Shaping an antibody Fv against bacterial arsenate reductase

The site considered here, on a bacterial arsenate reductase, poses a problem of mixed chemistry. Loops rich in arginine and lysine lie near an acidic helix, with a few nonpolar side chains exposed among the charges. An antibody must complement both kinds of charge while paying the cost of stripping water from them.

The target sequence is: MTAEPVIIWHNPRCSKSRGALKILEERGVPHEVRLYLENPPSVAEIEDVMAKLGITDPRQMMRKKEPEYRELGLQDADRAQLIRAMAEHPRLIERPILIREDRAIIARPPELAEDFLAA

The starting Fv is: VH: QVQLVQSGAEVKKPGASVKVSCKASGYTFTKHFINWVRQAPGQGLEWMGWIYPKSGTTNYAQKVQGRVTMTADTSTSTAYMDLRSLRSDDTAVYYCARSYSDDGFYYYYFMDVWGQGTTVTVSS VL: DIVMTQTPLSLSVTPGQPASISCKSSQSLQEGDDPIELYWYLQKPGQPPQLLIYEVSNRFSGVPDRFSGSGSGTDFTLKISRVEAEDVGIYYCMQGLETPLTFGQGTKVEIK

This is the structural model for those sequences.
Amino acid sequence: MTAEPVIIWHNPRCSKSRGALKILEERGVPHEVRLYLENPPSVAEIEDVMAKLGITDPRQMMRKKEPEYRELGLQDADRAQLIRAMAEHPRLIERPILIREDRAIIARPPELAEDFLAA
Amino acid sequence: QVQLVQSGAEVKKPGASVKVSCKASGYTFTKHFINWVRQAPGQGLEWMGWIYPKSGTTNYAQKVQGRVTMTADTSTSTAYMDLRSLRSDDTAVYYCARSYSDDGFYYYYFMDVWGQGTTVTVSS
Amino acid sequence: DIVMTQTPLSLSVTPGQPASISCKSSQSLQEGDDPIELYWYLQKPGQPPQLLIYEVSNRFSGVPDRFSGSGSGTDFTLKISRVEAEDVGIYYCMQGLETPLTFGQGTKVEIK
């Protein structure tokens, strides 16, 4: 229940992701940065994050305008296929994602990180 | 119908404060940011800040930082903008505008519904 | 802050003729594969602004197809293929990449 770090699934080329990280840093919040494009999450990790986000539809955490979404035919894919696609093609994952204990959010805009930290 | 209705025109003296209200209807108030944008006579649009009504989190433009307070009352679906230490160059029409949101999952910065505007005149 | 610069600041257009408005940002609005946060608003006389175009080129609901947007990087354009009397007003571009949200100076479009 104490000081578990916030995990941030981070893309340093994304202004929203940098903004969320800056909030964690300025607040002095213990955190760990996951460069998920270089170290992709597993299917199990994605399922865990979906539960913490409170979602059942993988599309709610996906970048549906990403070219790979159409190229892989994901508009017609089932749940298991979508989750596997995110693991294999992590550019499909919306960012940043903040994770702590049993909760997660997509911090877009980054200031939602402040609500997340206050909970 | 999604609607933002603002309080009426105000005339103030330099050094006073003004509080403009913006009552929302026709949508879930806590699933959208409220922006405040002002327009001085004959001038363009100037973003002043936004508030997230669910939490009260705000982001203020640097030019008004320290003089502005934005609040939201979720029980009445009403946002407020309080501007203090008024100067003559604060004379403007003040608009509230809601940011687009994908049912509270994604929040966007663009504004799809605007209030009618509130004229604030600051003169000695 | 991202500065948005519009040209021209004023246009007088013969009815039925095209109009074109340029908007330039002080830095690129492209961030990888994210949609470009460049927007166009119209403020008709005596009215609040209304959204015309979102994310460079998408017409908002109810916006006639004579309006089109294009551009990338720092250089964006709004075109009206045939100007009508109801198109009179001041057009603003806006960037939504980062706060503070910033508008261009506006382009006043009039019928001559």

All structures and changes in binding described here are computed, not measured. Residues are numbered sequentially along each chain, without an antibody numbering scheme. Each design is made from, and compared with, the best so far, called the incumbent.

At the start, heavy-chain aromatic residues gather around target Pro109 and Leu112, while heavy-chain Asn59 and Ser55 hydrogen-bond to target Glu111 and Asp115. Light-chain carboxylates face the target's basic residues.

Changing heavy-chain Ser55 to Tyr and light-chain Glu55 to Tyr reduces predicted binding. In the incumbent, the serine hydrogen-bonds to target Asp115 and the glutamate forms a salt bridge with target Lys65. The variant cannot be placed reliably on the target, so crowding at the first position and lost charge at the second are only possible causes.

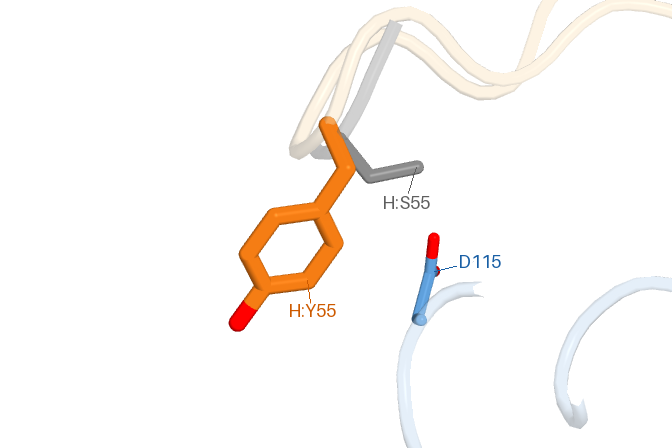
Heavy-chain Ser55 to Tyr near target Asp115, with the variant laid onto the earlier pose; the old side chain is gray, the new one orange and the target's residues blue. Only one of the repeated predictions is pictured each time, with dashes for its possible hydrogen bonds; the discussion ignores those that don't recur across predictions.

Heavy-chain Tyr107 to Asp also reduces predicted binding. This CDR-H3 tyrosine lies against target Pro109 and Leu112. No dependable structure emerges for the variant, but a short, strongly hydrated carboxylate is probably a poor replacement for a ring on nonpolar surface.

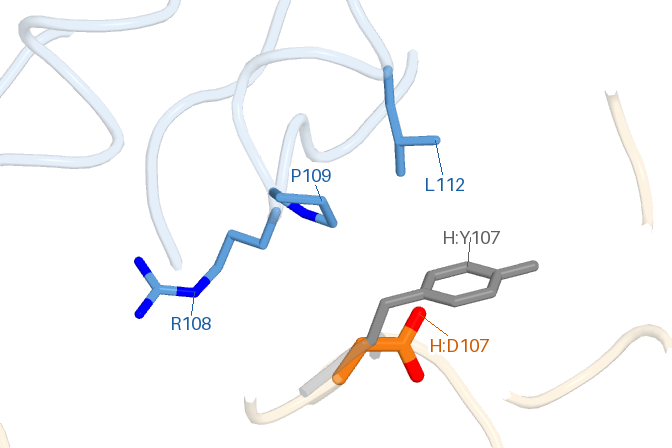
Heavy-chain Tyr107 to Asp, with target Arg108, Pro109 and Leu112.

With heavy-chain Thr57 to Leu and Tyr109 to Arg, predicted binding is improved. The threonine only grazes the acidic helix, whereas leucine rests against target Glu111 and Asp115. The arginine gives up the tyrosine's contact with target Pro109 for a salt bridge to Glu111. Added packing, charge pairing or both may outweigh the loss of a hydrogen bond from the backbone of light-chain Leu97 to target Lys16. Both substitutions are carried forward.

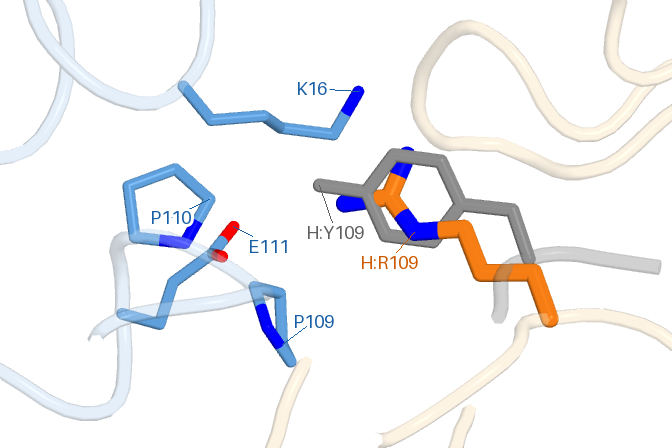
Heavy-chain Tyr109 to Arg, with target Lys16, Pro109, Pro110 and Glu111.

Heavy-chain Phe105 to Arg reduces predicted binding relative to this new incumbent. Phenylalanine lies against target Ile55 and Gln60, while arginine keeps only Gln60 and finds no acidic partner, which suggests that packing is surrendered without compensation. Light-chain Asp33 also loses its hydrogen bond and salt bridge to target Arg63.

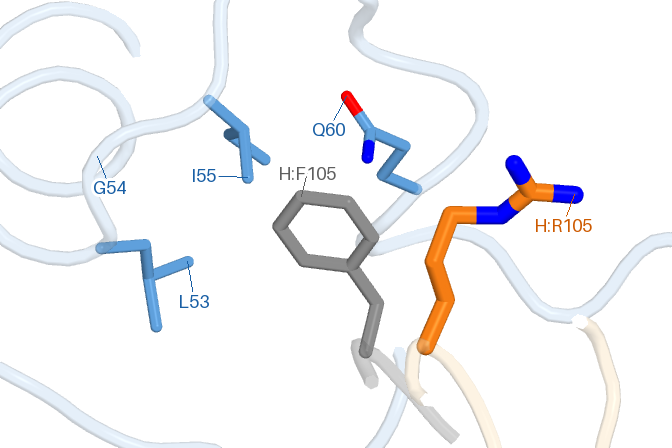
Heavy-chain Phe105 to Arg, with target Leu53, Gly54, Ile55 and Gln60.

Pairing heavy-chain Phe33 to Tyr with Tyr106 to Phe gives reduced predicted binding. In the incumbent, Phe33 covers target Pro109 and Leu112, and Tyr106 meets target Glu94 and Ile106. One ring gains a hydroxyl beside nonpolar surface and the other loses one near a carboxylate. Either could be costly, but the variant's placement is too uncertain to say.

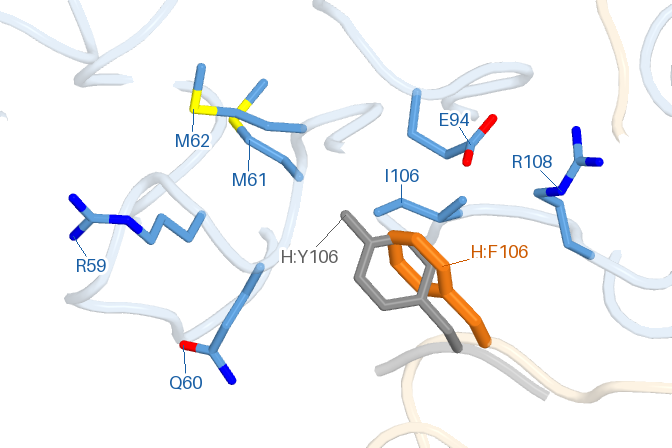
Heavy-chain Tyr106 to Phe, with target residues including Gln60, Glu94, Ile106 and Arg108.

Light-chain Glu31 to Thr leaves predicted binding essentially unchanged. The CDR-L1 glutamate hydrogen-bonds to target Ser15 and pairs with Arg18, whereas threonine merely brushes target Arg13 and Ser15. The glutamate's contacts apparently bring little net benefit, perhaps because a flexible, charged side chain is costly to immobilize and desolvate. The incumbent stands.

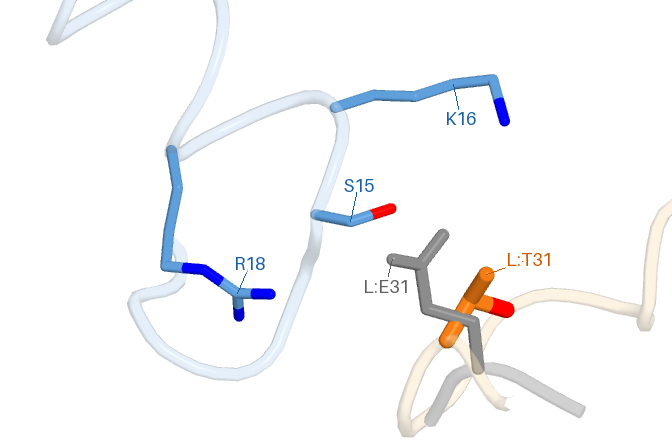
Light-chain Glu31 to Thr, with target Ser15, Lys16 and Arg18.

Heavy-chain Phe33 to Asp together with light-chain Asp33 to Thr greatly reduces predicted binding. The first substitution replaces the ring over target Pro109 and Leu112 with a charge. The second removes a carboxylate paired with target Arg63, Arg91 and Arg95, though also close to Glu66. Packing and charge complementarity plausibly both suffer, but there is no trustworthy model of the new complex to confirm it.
■ ■ ■
### TASK ITEM
Give the number of lines that hold the word "arsenate" in these records, with nothing added.

### RESULT FOR THIS TASK
2